━━ The records ━━

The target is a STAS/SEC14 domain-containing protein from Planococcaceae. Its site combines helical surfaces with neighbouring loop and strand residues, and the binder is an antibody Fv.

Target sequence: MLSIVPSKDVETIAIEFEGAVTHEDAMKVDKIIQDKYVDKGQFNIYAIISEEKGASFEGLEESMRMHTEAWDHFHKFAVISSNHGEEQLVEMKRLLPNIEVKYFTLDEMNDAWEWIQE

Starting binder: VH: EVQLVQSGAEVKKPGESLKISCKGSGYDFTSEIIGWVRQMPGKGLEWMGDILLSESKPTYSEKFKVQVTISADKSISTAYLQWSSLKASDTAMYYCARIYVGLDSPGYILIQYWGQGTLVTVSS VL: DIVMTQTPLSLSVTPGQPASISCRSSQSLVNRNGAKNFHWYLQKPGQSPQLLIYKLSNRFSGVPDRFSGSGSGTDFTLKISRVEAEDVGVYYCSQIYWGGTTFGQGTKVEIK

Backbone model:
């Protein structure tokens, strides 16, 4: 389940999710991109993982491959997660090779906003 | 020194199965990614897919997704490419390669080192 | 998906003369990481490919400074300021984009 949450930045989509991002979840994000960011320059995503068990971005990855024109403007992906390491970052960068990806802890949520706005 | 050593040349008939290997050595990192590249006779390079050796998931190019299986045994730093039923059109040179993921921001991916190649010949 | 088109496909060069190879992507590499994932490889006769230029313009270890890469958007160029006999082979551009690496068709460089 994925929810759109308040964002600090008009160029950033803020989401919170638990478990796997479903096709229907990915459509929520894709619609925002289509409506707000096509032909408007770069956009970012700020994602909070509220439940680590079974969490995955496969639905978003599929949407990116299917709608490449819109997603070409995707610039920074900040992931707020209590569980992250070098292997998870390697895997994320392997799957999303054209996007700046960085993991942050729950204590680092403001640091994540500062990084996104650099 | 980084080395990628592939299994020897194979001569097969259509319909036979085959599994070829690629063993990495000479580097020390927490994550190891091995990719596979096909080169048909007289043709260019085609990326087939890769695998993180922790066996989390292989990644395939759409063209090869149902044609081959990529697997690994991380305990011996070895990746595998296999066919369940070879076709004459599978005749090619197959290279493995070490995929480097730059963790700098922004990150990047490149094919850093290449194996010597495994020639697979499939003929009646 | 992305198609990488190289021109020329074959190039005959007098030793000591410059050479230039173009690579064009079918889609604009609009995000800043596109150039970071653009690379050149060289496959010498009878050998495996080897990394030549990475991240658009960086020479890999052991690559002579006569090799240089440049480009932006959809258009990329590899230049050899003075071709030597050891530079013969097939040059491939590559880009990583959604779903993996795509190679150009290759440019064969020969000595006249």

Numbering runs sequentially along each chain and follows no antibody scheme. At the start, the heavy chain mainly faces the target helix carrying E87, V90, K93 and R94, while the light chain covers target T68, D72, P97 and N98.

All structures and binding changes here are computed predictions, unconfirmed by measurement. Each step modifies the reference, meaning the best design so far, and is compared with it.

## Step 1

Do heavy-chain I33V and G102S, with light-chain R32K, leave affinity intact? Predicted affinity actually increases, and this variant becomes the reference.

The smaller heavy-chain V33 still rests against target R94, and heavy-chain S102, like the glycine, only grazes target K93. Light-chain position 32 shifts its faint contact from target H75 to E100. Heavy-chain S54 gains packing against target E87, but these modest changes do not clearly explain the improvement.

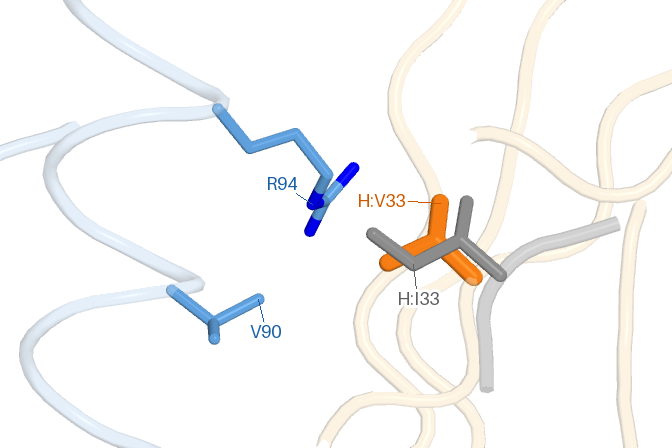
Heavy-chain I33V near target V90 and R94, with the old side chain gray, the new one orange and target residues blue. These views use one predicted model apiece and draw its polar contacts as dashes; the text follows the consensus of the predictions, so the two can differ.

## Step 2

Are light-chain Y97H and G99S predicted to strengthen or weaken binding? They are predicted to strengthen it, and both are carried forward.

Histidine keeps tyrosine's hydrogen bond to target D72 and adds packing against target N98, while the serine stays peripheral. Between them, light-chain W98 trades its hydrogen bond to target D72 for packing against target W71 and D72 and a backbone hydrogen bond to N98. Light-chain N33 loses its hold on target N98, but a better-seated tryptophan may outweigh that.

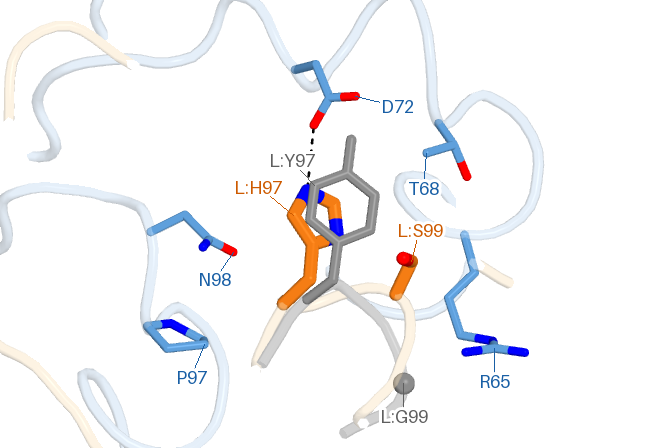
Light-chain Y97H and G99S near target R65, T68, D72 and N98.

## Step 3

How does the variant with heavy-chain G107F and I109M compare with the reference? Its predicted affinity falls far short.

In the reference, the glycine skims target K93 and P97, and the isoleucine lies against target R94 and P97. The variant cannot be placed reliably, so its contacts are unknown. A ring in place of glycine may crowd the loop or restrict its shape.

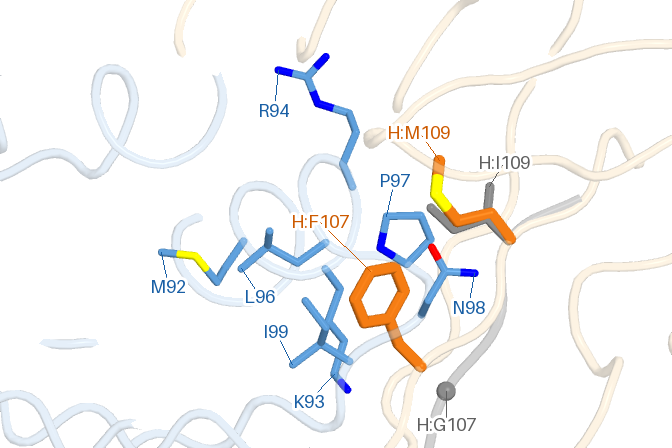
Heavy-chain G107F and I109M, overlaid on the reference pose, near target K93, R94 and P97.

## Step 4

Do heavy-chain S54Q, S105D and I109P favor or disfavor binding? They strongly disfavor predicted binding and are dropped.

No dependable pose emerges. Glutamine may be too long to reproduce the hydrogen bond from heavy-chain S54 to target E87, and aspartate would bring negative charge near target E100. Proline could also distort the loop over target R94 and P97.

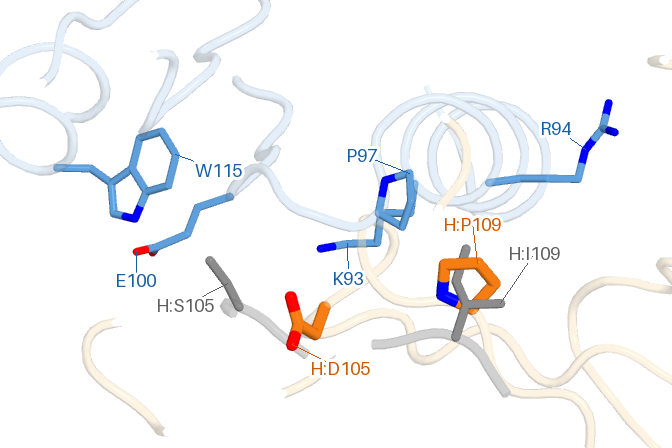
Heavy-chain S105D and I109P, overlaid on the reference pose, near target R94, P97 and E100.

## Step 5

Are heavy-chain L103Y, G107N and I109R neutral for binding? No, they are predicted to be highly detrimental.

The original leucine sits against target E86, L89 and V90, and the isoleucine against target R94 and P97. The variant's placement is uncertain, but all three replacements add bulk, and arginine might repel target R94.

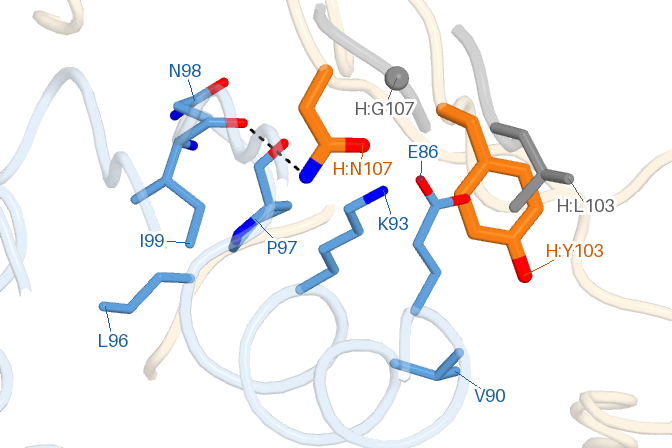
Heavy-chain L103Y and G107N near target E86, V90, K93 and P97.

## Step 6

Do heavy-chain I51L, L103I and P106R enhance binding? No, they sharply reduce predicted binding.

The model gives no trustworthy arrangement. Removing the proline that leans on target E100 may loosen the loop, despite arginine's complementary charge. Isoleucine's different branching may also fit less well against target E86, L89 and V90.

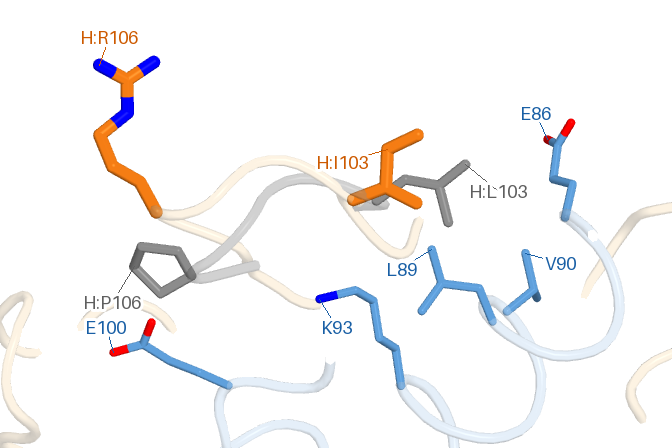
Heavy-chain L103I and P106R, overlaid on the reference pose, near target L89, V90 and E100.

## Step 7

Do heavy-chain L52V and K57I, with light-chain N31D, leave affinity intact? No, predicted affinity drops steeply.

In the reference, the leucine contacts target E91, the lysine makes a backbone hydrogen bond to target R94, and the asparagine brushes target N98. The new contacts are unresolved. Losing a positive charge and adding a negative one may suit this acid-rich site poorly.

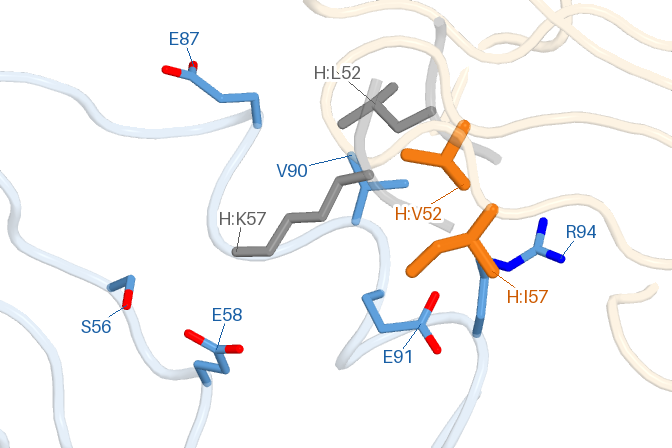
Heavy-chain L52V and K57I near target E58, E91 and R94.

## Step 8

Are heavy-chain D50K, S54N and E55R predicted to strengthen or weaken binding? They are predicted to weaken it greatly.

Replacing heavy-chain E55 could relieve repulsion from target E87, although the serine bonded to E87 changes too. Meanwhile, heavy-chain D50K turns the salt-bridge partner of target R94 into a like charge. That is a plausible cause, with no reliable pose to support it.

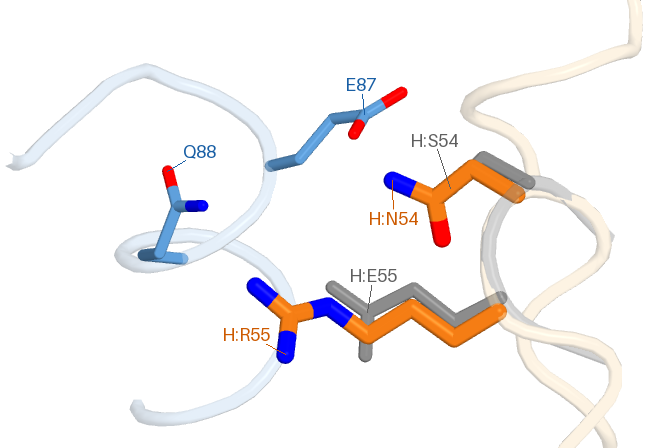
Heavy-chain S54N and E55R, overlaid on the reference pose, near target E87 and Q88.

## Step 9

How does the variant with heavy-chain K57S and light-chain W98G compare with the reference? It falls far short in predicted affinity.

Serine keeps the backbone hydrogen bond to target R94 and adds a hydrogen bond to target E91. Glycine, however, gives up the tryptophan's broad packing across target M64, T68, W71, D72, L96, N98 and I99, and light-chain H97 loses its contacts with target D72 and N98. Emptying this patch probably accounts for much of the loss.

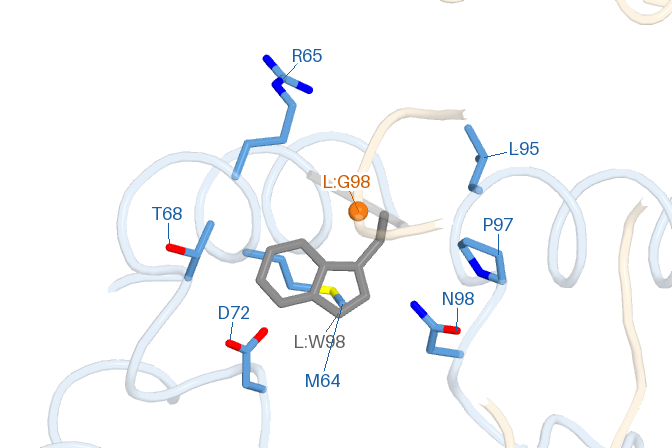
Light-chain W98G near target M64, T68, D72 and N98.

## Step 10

━━━

— Task requirements —
Word for word and without any pictures, return all of the lines above.

— Output —
The target is a STAS/SEC14 domain-containing protein from Planococcaceae. Its site combines helical surfaces with neighbouring loop and strand residues, and the binder is an antibody Fv.

Target sequence: MLSIVPSKDVETIAIEFEGAVTHEDAMKVDKIIQDKYVDKGQFNIYAIISEEKGASFEGLEESMRMHTEAWDHFHKFAVISSNHGEEQLVEMKRLLPNIEVKYFTLDEMNDAWEWIQE

Starting binder: VH: EVQLVQSGAEVKKPGESLKISCKGSGYDFTSEIIGWVRQMPGKGLEWMGDILLSESKPTYSEKFKVQVTISADKSISTAYLQWSSLKASDTAMYYCARIYVGLDSPGYILIQYWGQGTLVTVSS VL: DIVMTQTPLSLSVTPGQPASISCRSSQSLVNRNGAKNFHWYLQKPGQSPQLLIYKLSNRFSGVPDRFSGSGSGTDFTLKISRVEAEDVGVYYCSQIYWGGTTFGQGTKVEIK

Backbone model:
């Protein structure tokens, strides 16, 4: 389940999710991109993982491959997660090779906003 | 020194199965990614897919997704490419390669080192 | 998906003369990481490919400074300021984009 949450930045989509991002979840994000960011320059995503068990971005990855024109403007992906390491970052960068990806802890949520706005 | 050593040349008939290997050595990192590249006779390079050796998931190019299986045994730093039923059109040179993921921001991916190649010949 | 088109496909060069190879992507590499994932490889006769230029313009270890890469958007160029006999082979551009690496068709460089 994925929810759109308040964002600090008009160029950033803020989401919170638990478990796997479903096709229907990915459509929520894709619609925002289509409506707000096509032909408007770069956009970012700020994602909070509220439940680590079974969490995955496969639905978003599929949407990116299917709608490449819109997603070409995707610039920074900040992931707020209590569980992250070098292997998870390697895997994320392997799957999303054209996007700046960085993991942050729950204590680092403001640091994540500062990084996104650099 | 980084080395990628592939299994020897194979001569097969259509319909036979085959599994070829690629063993990495000479580097020390927490994550190891091995990719596979096909080169048909007289043709260019085609990326087939890769695998993180922790066996989390292989990644395939759409063209090869149902044609081959990529697997690994991380305990011996070895990746595998296999066919369940070879076709004459599978005749090619197959290279493995070490995929480097730059963790700098922004990150990047490149094919850093290449194996010597495994020639697979499939003929009646 | 992305198609990488190289021109020329074959190039005959007098030793000591410059050479230039173009690579064009079918889609604009609009995000800043596109150039970071653009690379050149060289496959010498009878050998495996080897990394030549990475991240658009960086020479890999052991690559002579006569090799240089440049480009932006959809258009990329590899230049050899003075071709030597050891530079013969097939040059491939590559880009990583959604779903993996795509190679150009290759440019064969020969000595006249």

Numbering runs sequentially along each chain and follows no antibody scheme. At the start, the heavy chain mainly faces the target helix carrying E87, V90, K93 and R94, while the light chain covers target T68, D72, P97 and N98.

All structures and binding changes here are computed predictions, unconfirmed by measurement. Each step modifies the reference, meaning the best design so far, and is compared with it.

## Step 1

Do heavy-chain I33V and G102S, with light-chain R32K, leave affinity intact? Predicted affinity actually increases, and this variant becomes the reference.

The smaller heavy-chain V33 still rests against target R94, and heavy-chain S102, like the glycine, only grazes target K93. Light-chain position 32 shifts its faint contact from target H75 to E100. Heavy-chain S54 gains packing against target E87, but these modest changes do not clearly explain the improvement.

Heavy-chain I33V near target V90 and R94, with the old side chain gray, the new one orange and target residues blue. These views use one predicted model apiece and draw its polar contacts as dashes; the text follows the consensus of the predictions, so the two can differ.

## Step 2

Are light-chain Y97H and G99S predicted to strengthen or weaken binding? They are predicted to strengthen it, and both are carried forward.

Histidine keeps tyrosine's hydrogen bond to target D72 and adds packing against target N98, while the serine stays peripheral. Between them, light-chain W98 trades its hydrogen bond to target D72 for packing against target W71 and D72 and a backbone hydrogen bond to N98. Light-chain N33 loses its hold on target N98, but a better-seated tryptophan may outweigh that.

Light-chain Y97H and G99S near target R65, T68, D72 and N98.

## Step 3

How does the variant with heavy-chain G107F and I109M compare with the reference? Its predicted affinity falls far short.

In the reference, the glycine skims target K93 and P97, and the isoleucine lies against target R94 and P97. The variant cannot be placed reliably, so its contacts are unknown. A ring in place of glycine may crowd the loop or restrict its shape.

Heavy-chain G107F and I109M, overlaid on the reference pose, near target K93, R94 and P97.

## Step 4

Do heavy-chain S54Q, S105D and I109P favor or disfavor binding? They strongly disfavor predicted binding and are dropped.

No dependable pose emerges. Glutamine may be too long to reproduce the hydrogen bond from heavy-chain S54 to target E87, and aspartate would bring negative charge near target E100. Proline could also distort the loop over target R94 and P97.

Heavy-chain S105D and I109P, overlaid on the reference pose, near target R94, P97 and E100.

## Step 5

Are heavy-chain L103Y, G107N and I109R neutral for binding? No, they are predicted to be highly detrimental.

The original leucine sits against target E86, L89 and V90, and the isoleucine against target R94 and P97. The variant's placement is uncertain, but all three replacements add bulk, and arginine might repel target R94.

Heavy-chain L103Y and G107N near target E86, V90, K93 and P97.

## Step 6

Do heavy-chain I51L, L103I and P106R enhance binding? No, they sharply reduce predicted binding.

The model gives no trustworthy arrangement. Removing the proline that leans on target E100 may loosen the loop, despite arginine's complementary charge. Isoleucine's different branching may also fit less well against target E86, L89 and V90.

Heavy-chain L103I and P106R, overlaid on the reference pose, near target L89, V90 and E100.

## Step 7

Do heavy-chain L52V and K57I, with light-chain N31D, leave affinity intact? No, predicted affinity drops steeply.

In the reference, the leucine contacts target E91, the lysine makes a backbone hydrogen bond to target R94, and the asparagine brushes target N98. The new contacts are unresolved. Losing a positive charge and adding a negative one may suit this acid-rich site poorly.

Heavy-chain L52V and K57I near target E58, E91 and R94.

## Step 8

Are heavy-chain D50K, S54N and E55R predicted to strengthen or weaken binding? They are predicted to weaken it greatly.

Replacing heavy-chain E55 could relieve repulsion from target E87, although the serine bonded to E87 changes too. Meanwhile, heavy-chain D50K turns the salt-bridge partner of target R94 into a like charge. That is a plausible cause, with no reliable pose to support it.

Heavy-chain S54N and E55R, overlaid on the reference pose, near target E87 and Q88.

## Step 9

How does the variant with heavy-chain K57S and light-chain W98G compare with the reference? It falls far short in predicted affinity.

Serine keeps the backbone hydrogen bond to target R94 and adds a hydrogen bond to target E91. Glycine, however, gives up the tryptophan's broad packing across target M64, T68, W71, D72, L96, N98 and I99, and light-chain H97 loses its contacts with target D72 and N98. Emptying this patch probably accounts for much of the loss.

Light-chain W98G near target M64, T68, D72 and N98.

## Step 10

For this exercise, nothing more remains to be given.